Aliases: abstract datagram network layer
ADNL — Abstract Datagram Network Layer — is the lowest-level networking protocol in TON. Every node, validator, full-node, light-client, TON Site, or TON Proxy speaks ADNL, and many higher-level TON protocols (RLDP for reliable transfer, the overlay protocol for shard subscriptions, TON DHT for peer discovery) ride on top of it.
What problem it solves
Conventional IP networking has two awkward traits for a peer-to-peer blockchain:
- Addresses are mutable. A node behind NAT or a dynamic IP changes address constantly.
- Authentication is layered separately. TLS, certificates, CAs sit on top, and each protocol re-implements them differently.
ADNL collapses identity, addressing, and authentication into one primitive: a 256-bit identifier derived from a public key.
How addressing works
A node generates a long-lived key pair. Its ADNL address is SHA-256(type_id || public_key), where type_id says which key family is in use. That hash is the only thing other nodes need to send messages to it. To find the actual IP/port behind an ADNL address, a node queries the TON DHT — a Kademlia-style distributed hash table that maps ADNL addresses to network endpoints.
Two consequences:
- Addresses are stable across IP changes. Move a TON Site to a new server, keep the same key, the address stays put.
- Authentication is automatic. A peer’s identity is its address; you can’t impersonate without the private key.
Transport
ADNL works over UDP primarily, with a TCP fallback for environments that block UDP. It is connectionless and unreliable — like raw UDP — but each datagram can be optionally signed and encrypted with the recipient’s public key.
Reliability and ordered delivery come from layers above (RLDP), not from ADNL itself.
Where it shows up
- TON Sites are reached by ADNL address; the
.tondomain stores it. - Validator-to-validator traffic during consensus rounds runs over ADNL overlays.
- Light clients subscribe to shard updates via ADNL overlay channels.

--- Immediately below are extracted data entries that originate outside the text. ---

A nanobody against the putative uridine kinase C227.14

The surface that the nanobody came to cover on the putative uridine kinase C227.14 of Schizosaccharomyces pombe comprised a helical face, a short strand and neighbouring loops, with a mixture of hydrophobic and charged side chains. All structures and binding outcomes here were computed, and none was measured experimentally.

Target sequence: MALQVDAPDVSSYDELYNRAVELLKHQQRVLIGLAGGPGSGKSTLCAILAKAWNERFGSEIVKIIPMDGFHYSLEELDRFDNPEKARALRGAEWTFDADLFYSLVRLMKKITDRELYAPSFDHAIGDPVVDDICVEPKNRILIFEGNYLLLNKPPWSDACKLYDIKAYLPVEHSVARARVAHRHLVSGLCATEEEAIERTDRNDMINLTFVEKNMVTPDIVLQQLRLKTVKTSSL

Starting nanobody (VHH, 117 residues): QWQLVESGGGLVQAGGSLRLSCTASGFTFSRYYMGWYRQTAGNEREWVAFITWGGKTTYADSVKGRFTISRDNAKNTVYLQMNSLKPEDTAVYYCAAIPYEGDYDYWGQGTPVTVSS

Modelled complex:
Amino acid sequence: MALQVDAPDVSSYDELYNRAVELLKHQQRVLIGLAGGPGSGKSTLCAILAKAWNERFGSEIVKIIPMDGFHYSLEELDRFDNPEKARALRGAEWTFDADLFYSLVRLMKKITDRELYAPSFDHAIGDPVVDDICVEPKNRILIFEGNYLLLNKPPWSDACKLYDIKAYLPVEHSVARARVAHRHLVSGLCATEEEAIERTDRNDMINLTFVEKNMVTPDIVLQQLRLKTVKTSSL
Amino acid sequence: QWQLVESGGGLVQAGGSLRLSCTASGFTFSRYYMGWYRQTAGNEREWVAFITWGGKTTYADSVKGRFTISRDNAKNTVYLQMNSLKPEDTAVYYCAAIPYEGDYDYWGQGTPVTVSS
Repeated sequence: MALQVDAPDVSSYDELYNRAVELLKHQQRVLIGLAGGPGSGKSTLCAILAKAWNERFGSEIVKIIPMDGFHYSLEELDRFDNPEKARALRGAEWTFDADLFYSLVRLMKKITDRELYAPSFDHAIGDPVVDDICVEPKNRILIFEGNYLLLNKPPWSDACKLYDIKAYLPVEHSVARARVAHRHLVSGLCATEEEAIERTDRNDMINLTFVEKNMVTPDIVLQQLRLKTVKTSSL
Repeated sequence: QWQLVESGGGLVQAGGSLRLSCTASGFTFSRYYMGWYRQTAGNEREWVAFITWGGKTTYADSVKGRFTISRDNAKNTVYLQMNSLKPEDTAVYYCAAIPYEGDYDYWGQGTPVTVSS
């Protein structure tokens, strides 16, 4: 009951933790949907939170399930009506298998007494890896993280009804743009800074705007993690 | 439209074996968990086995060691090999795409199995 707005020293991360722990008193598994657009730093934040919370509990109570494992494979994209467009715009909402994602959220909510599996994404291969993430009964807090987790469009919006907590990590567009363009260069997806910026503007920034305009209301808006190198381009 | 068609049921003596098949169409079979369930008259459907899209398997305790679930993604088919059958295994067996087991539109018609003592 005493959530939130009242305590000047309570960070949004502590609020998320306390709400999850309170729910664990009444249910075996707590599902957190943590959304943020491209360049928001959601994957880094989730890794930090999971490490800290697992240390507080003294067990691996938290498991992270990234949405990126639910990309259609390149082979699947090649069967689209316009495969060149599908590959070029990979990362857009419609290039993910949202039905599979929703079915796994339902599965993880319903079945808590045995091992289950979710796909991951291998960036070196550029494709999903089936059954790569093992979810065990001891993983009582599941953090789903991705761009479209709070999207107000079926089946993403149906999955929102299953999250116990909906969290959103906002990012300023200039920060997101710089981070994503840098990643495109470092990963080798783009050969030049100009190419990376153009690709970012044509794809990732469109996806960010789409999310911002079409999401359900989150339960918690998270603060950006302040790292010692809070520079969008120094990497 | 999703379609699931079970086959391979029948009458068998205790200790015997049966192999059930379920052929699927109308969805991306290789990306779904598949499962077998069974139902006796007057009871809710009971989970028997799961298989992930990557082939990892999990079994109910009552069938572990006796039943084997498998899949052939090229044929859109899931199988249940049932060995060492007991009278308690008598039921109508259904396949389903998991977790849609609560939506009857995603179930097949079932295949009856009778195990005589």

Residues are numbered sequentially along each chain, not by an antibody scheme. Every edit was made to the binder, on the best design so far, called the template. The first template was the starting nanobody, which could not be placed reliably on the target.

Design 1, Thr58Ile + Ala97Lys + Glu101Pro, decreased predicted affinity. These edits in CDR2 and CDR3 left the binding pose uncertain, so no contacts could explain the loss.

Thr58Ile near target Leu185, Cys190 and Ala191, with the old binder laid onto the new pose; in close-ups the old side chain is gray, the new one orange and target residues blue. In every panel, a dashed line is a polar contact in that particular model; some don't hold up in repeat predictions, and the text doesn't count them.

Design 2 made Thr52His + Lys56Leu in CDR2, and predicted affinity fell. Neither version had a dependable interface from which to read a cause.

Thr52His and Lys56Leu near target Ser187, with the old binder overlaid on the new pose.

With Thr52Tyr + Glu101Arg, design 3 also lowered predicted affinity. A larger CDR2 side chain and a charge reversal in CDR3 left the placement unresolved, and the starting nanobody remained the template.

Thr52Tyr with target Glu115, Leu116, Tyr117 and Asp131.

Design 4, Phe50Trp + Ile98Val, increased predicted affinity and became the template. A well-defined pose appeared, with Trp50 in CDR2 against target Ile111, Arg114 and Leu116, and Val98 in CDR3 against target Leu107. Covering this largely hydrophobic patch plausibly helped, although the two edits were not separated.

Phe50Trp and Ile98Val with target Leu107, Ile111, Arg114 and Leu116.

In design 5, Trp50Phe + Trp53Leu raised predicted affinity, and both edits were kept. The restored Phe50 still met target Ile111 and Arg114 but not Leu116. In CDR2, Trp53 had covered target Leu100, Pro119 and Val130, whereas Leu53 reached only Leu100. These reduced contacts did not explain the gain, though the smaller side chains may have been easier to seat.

- TON Storage peers exchange chunks over ADNL.
Comparison with libp2p
Conceptually ADNL is in the same family as libp2p (used by IPFS, Polkadot): public-key identity, DHT-based peer discovery, optional encryption. It is simpler and more opinionated, with the trade-off that the TON ecosystem is its only consumer — there is no “ADNL on Ethereum”.
What developers need to know
For application developers building Mini Apps or dApps, ADNL is invisible — TON Connect, jetton transfers, get-method calls all hide it. ADNL surfaces when you:
- Run a TON Site (you generate an ADNL key for the endpoint).

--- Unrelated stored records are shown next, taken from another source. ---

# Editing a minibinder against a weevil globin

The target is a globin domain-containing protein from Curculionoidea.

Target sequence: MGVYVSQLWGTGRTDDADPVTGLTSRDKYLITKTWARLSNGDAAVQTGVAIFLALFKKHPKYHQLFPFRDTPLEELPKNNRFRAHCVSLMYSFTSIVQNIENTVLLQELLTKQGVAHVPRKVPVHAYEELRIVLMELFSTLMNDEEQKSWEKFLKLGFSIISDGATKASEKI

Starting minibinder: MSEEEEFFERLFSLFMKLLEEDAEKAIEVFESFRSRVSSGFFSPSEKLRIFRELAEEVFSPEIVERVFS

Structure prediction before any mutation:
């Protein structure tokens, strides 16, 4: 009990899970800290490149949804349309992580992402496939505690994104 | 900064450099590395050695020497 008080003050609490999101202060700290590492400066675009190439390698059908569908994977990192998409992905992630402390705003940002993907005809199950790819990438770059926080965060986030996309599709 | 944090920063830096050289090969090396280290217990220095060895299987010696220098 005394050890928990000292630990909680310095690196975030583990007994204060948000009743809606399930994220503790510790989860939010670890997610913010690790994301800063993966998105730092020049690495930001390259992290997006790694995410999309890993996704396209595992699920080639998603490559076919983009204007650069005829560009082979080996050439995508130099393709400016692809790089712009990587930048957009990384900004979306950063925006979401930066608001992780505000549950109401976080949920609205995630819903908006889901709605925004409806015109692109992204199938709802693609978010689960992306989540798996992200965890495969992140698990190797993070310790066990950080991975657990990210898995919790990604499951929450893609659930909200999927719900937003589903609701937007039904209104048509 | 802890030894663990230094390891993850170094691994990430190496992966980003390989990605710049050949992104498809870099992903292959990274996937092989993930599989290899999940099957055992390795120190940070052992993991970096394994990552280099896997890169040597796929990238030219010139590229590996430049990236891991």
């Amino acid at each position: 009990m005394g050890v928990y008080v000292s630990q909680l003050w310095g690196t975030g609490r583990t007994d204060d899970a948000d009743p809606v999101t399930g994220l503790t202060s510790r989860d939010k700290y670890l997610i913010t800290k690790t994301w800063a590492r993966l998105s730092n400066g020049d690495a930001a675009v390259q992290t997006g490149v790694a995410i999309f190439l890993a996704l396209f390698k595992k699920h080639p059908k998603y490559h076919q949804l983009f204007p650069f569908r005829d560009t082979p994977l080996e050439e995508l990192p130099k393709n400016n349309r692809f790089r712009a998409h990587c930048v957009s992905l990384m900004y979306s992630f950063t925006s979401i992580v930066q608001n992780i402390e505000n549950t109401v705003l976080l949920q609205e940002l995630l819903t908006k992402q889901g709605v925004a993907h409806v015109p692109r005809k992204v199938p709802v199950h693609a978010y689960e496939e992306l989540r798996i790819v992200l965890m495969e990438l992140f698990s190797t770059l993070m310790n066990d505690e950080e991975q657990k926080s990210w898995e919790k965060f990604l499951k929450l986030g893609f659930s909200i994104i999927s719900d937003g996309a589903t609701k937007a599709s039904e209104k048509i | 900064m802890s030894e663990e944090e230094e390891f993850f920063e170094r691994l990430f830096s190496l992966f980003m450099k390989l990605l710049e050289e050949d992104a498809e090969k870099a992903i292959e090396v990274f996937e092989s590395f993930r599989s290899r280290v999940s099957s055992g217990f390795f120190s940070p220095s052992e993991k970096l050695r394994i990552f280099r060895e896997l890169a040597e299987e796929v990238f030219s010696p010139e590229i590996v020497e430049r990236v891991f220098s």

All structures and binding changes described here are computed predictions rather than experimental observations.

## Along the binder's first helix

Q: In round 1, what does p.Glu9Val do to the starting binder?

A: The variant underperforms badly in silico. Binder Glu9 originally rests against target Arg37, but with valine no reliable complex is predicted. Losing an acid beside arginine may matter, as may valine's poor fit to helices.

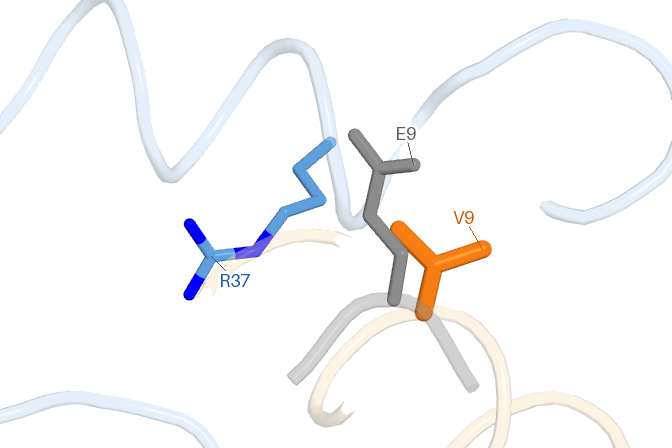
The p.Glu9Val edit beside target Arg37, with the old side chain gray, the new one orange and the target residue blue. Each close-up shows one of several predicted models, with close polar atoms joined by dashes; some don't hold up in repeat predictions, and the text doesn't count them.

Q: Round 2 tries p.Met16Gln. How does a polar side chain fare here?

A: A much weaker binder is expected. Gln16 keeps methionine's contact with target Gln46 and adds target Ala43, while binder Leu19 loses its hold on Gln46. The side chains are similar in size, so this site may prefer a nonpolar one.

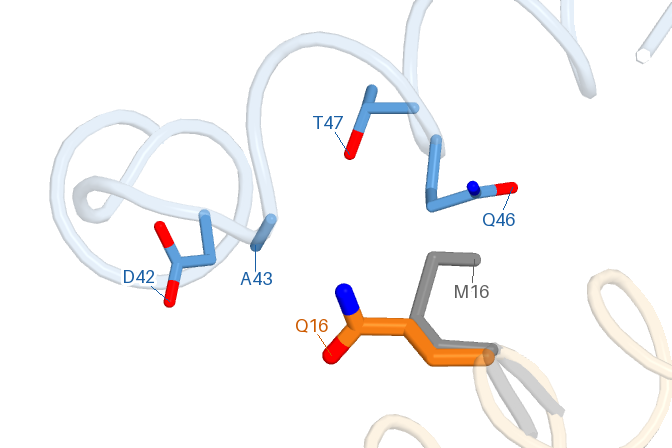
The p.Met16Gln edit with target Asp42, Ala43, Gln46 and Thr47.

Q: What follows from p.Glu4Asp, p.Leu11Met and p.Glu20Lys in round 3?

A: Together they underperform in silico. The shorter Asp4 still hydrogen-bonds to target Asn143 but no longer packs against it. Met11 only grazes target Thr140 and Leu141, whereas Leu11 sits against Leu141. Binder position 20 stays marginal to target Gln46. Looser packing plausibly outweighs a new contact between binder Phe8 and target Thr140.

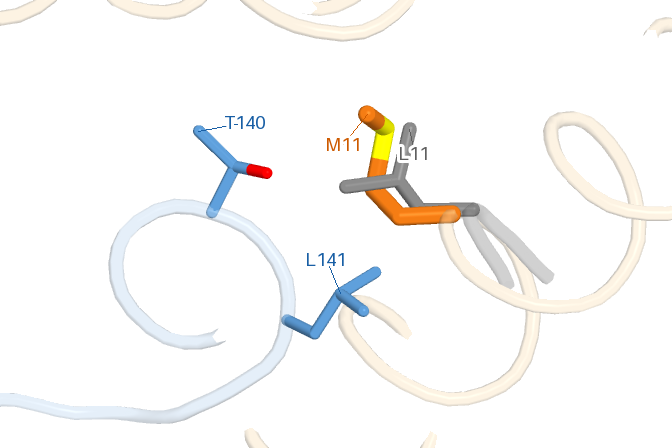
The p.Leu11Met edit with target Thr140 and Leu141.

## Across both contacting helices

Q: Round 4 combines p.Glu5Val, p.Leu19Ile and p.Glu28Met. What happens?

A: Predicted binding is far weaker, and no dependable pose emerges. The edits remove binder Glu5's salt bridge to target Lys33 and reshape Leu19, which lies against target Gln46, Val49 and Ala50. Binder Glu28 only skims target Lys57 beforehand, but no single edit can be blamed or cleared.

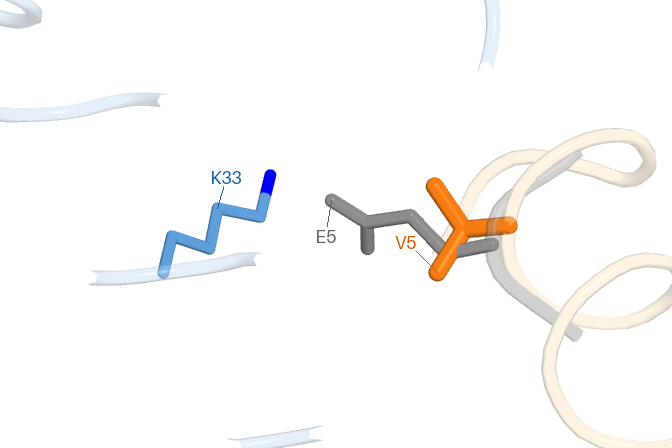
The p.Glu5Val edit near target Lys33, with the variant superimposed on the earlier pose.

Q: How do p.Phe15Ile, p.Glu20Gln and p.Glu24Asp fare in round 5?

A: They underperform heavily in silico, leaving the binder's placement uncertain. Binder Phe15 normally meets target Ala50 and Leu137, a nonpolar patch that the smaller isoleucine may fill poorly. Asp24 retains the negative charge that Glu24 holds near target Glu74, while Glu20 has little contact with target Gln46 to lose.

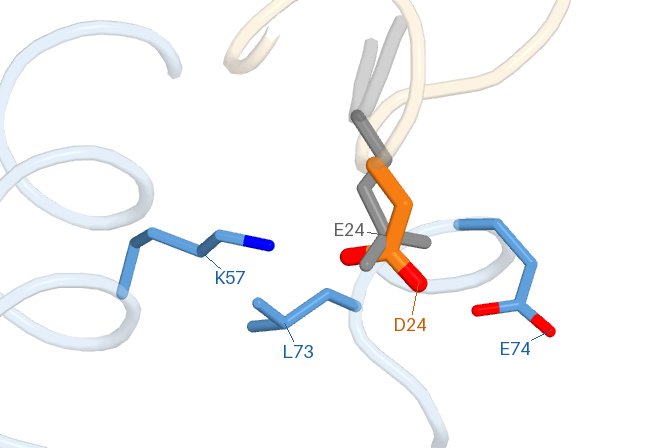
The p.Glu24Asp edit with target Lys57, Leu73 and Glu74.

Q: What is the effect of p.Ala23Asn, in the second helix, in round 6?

- Operate a validator or a public lite-server (your node has an ADNL identity).
- Build infrastructure tools (indexers, archivers) that connect to lite-servers directly.
Caveats
- Privacy is partial. ADNL hides IPs from peers that only know the address, but DHT entries do leak endpoint information to network observers. Use anonymity tools if your threat model requires it.
- Spec stability. The protocol is well-documented but evolves; long-running infrastructure projects pin to a specific node version.